With cloud provider credits, the initial library generation was essentially free. Ongoing costs were storage (cheap) and optional per-user AI generation (style transforms and video).

Because AI generation is optional, it becomes a revenue opportunity rather than a cost center. Free tier: use the library and compose. Premium tier: unlock AI style transforms and video generation. Users who need AI pay for AI. Users who don’t, don’t.

Here’s the key insight: every dollar spent building the library creates lasting value. With real-time generation, every dollar generates throwaway content - used once, never improved, never reused.

The Reliability Win

System reliability improved dramatically:

  • No external dependencies for core experience (browse, compose, save)
  • Traditional web performance characteristics (CDN-cached assets, client-side rendering)
  • Graceful degradation - optional AI features can fail without breaking core flows
  • Offline-capable with progressive enhancement

Key Takeaways

The comparison reveals three core principles:

1. Use AI for creation, not delivery. Pre-generate and curate a library instead of generating on every request. Libraries scale better - you can refine, improve, and reuse assets. Real-time outputs are throwaway.
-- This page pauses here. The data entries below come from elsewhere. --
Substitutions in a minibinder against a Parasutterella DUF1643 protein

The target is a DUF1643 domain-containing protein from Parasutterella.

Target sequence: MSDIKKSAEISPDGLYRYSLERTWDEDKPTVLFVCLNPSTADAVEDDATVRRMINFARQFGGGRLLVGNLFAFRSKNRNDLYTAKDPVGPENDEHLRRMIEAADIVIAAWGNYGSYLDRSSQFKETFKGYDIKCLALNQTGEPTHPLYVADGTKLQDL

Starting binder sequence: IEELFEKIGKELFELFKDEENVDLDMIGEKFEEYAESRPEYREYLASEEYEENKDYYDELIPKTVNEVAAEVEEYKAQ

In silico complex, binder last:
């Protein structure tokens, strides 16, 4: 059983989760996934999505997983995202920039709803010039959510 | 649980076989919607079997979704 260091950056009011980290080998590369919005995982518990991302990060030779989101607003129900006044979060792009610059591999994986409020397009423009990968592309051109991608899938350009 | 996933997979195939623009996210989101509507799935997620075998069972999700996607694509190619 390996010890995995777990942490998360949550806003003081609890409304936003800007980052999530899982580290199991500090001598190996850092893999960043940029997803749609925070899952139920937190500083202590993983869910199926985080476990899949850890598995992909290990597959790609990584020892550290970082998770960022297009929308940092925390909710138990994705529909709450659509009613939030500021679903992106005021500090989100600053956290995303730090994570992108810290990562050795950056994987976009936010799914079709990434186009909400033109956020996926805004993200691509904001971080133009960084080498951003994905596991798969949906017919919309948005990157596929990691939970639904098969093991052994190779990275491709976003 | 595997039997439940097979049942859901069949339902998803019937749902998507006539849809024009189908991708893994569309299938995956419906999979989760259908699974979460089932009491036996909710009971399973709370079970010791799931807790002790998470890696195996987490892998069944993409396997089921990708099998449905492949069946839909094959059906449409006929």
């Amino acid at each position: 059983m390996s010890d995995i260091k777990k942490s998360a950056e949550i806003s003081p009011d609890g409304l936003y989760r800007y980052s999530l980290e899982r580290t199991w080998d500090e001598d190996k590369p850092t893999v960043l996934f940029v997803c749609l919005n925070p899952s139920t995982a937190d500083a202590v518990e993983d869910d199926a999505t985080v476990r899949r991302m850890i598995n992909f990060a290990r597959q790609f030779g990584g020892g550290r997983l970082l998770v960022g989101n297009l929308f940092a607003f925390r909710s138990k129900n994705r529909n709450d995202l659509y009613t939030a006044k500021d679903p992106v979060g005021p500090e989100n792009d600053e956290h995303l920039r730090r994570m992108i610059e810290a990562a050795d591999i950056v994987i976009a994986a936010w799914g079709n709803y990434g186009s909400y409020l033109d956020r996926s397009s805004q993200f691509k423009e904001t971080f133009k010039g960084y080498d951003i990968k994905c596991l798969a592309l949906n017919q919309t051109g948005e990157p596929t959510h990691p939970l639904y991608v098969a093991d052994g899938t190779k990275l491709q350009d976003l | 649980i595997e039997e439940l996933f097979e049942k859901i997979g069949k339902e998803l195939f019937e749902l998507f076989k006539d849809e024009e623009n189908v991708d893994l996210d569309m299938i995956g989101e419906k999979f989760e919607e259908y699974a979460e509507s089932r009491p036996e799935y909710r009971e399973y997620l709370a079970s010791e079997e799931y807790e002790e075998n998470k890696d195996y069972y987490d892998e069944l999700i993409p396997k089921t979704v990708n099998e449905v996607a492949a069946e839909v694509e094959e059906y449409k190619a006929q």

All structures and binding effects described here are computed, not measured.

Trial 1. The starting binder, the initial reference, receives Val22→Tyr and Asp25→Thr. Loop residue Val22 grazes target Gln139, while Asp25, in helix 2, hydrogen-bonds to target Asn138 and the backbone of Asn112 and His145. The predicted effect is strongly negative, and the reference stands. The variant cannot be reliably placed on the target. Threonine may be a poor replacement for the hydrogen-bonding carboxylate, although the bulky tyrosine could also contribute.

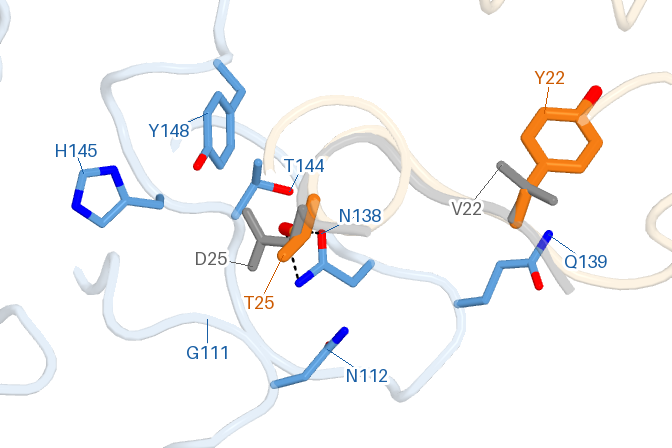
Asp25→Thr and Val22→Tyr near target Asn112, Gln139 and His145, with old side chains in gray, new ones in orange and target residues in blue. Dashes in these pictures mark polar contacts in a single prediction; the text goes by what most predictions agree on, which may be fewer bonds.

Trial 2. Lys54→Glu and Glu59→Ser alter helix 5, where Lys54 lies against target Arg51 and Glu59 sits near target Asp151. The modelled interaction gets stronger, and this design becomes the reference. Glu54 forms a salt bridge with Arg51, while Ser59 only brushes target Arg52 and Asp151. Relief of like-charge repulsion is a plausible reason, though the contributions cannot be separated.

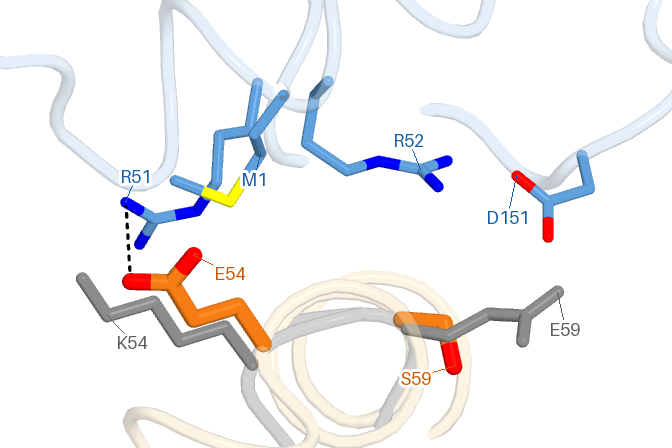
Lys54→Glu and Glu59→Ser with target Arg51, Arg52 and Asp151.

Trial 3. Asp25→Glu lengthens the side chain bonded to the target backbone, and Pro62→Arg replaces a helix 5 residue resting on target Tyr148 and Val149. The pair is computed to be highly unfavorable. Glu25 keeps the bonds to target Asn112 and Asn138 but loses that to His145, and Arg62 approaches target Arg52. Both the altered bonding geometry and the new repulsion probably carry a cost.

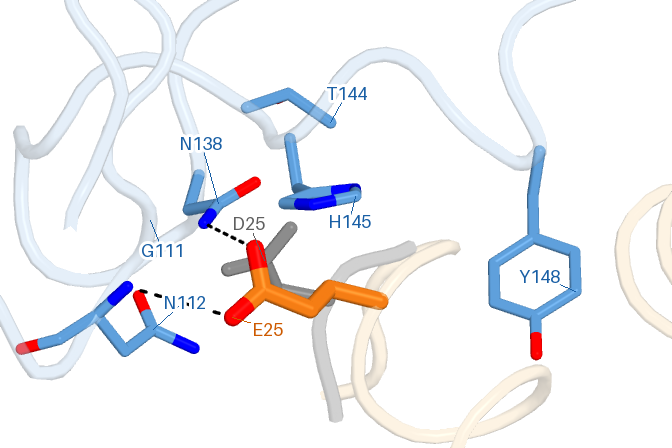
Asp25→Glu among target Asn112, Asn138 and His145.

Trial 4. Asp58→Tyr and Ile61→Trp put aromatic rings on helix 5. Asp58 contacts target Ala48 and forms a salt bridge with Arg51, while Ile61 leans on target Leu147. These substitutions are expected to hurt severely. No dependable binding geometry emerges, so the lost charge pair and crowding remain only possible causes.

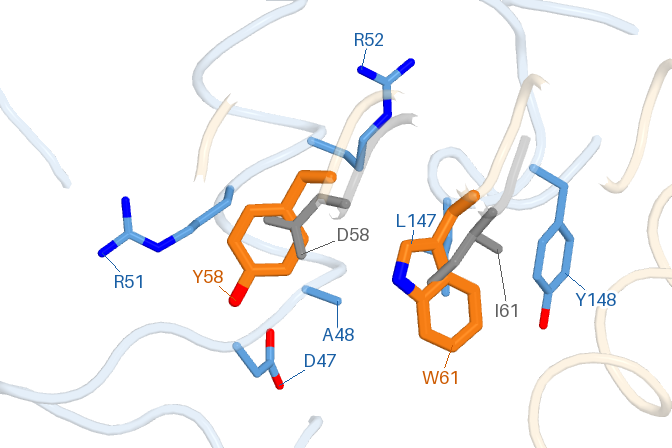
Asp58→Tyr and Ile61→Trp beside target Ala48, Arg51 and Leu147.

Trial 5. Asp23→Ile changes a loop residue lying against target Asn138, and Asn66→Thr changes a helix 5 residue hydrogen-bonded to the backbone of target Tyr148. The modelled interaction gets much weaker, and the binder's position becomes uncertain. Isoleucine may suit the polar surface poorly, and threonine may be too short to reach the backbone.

2. Make AI optional, not mandatory. A fast core experience with optional AI enhancements beats blocking users on AI generation. Users who need AI can opt in and pay. Users who don’t get instant results.

3. Traditional techniques often win. Background removal, image transforms, and composition have mature solutions. Use AI for hard problems (generating novel content), not solved problems.

The right tool for the job

Before reaching for AI, ask: “Has someone already solved this problem with traditional techniques?” Background removal, image transforms, and composition all have mature, battle-tested solutions.

When to Use Each Pattern

Neither pattern is universally better. Choose based on your use case:

Use Real-Time AI Generation When:

  • Output must be truly unique (user’s exact photo, specific product, custom scene)
  • Design space is unbounded (can’t pre-generate all possibilities)
  • Volume is low (hundreds, not thousands, of generations)
  • Users expect to wait (professional creative tools, high-value outputs)
  • Quality > speed (users will wait for perfect results)

Use Curated Libraries When:

  • Design space is bounded (styles, templates, themes)
  • Volume is high (thousands+ users)
  • UX is critical (conversion funnels, mobile apps)
  • Costs must be predictable (fixed budgets, freemium models)
  • Reliability matters (can’t depend on external services)

The Real Question

AI is often a solution looking for a problem. Everyone wants to ship “AI-powered” products, but the real question isn’t “how do we add AI?” - it’s “what problem are we solving, and what’s the best tool for the job?”

Most products don’t need real-time AI generation. They need curated libraries, good composition tools, instant feedback, and sustainable costs. AI is incredible for creating those assets. Traditional engineering is better for delivering them.

Sometimes the best tool is AI. Often it’s not.